The philosophical issue of this is thus: Send the struggling immigrants back home, where there aren’t prospects for growth, instead of creating mechanisms for them to find a job, community, and income security in foreign lands. The heroes here could have done that, the writing would have changed only minutely, but the emotional heft of ‘going back home’ is privileged in this movie, over ‘finding a home’.

This is the central conflict. (Their main competitor for this competition is a mostly white street dance crew and Nora Fatehi who expertly humps the floor) But this only takes full force much later in the second half. Until then there is the jarringly silly and unconvincing India-Pakistan conflict. Inayat (a wily Shraddha Kapoor) is from Pakistan. Sahej (an earnest Varun Dhawan) is from India. Their entourage of dancers too belong to their nationality. This plays out through food-fights as they watch the cricket matches that India and Pakistan play. 

The reason for the underwhelming, almost boring run-through of the first two thirds of the film is that none of these scenes ‘finish’. For example, you have two competing dance teams confronting each other and one happens to win but you never feel like they won. You don’t vicariously experience the satisfaction of victory, or the dejection of loss. Sometimes you don’t even know who won. It just plays out listlessly, an excuse to flex those dance muscles.

What didn’t help at all was the sheer onslaught of dance sequences, with no respite, and sometimes, no warning. All of these sequences in the first two-thirds, and I stress, all of them were exhausting to watch beyond the first minute; it is either the frenetic editing that didn’t linger on a move for more than a moment, or the 3D effects which rendered all the moves hazy. 

It was only when Prabhu Deva’s dance was given the security and calm of longer takes that I was able to appreciate dance for what it is, and the sheer poetry of bones. (You don’t know Prabhu Deva’s allegiance in the India-Pakistan schism; he is mysteriously missing from the food-fights, and coaches the Pakistani team by coaxing the Indian team to join hands with them.) 

What didn’t help at all was the sheer onslaught of dance sequences, with no respite, and sometimes, no warning. All of these sequences in the first two-thirds, and I stress, all of them were exhausting to watch beyond the first minute.

This rest, per expectation, is the Remo affair- the dialogues are purposefully expository, the characters can be summed up in one line, and sometimes one expression, and the bread-and-butter coerced confrontations. His capacity to render even the most complex of dance moves into regular currency by showing it in abundance is disappointing.  

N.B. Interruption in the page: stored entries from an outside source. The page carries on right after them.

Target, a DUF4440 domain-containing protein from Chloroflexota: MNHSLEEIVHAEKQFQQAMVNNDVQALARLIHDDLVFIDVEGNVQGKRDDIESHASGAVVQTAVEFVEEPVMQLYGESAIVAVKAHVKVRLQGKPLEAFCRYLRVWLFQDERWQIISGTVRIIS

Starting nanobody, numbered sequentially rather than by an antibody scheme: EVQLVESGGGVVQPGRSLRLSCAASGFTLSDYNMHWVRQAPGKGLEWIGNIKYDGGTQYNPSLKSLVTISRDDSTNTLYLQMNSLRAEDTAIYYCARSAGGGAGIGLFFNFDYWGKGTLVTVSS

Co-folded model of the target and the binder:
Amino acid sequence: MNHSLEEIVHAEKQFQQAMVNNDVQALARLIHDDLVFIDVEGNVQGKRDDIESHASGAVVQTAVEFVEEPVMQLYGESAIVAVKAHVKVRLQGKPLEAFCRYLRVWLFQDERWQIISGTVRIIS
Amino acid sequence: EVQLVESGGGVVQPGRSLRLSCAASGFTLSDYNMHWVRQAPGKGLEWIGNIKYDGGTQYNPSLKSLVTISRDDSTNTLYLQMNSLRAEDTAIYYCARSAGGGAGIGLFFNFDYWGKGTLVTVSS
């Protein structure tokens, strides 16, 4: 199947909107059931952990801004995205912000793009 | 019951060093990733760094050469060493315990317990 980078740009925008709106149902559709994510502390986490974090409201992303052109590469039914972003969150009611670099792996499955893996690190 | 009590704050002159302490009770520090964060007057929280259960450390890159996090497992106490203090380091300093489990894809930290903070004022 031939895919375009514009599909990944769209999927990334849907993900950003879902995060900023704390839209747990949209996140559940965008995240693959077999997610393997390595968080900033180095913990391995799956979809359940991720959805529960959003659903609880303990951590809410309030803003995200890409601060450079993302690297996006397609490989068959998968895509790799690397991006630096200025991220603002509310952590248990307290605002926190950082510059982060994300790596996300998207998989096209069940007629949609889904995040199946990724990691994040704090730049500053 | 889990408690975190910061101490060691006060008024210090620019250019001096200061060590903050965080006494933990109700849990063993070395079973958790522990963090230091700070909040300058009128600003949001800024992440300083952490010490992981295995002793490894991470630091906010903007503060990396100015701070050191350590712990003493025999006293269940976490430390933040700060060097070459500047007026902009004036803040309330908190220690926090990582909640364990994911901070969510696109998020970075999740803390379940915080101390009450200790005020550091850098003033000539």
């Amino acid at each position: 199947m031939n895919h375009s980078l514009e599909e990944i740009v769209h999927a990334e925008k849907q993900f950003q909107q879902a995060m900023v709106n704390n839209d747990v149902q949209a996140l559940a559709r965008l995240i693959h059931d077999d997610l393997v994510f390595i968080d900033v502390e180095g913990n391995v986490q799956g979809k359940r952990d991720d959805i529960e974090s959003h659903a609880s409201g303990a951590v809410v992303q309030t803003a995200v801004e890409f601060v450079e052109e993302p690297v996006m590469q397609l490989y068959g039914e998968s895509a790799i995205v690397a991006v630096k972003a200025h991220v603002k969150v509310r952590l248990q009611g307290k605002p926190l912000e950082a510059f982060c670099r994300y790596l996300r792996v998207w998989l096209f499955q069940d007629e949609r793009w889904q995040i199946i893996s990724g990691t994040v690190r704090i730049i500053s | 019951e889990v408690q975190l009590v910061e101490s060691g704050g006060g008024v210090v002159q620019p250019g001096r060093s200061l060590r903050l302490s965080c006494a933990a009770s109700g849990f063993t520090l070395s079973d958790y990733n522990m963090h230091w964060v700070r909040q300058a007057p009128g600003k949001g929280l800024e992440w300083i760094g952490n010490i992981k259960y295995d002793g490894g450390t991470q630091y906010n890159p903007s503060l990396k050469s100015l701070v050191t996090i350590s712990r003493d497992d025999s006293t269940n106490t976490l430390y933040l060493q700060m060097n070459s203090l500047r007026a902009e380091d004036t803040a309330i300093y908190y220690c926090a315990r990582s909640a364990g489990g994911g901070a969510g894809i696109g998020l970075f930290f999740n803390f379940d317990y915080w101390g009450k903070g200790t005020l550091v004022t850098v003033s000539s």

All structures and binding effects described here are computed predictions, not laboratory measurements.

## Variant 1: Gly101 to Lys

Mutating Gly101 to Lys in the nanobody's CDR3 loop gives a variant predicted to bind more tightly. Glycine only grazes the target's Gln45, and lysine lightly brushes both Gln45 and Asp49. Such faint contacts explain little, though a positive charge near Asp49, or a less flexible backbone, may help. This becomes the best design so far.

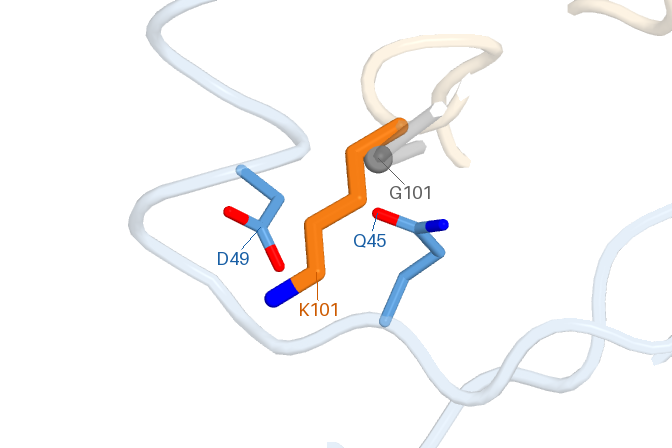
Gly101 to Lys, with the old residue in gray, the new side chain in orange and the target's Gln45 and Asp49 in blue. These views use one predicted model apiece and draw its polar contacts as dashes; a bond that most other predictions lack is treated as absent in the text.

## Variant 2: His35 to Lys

But I must note that when the story picks up, I was on-board. When the conflict is finally made clear- who is exactly fighting whom for what- you know which side you have to rally for. (I appreciate the sly posturing- you start the film as an India Versus Pakistan dichotomy, but end it with the Brown Versus White divide. I cannot wait for war mongers enjoying the film to realize that by the end they are cheering for a team with Pakistanis in it.) I cheered the Street Dancer team on as the climactic dance sequence emerged from the mess. At one point, they were dancing bhangra. Bhangra? Street Dance? I’ll take it.

A quick note about the 3D effects. Drop it. The colours desaturate, and the edges are hazy. Beauty (Dhawan’s torso) is equally out of reach, and so is the good time I promised myself at the movies this week.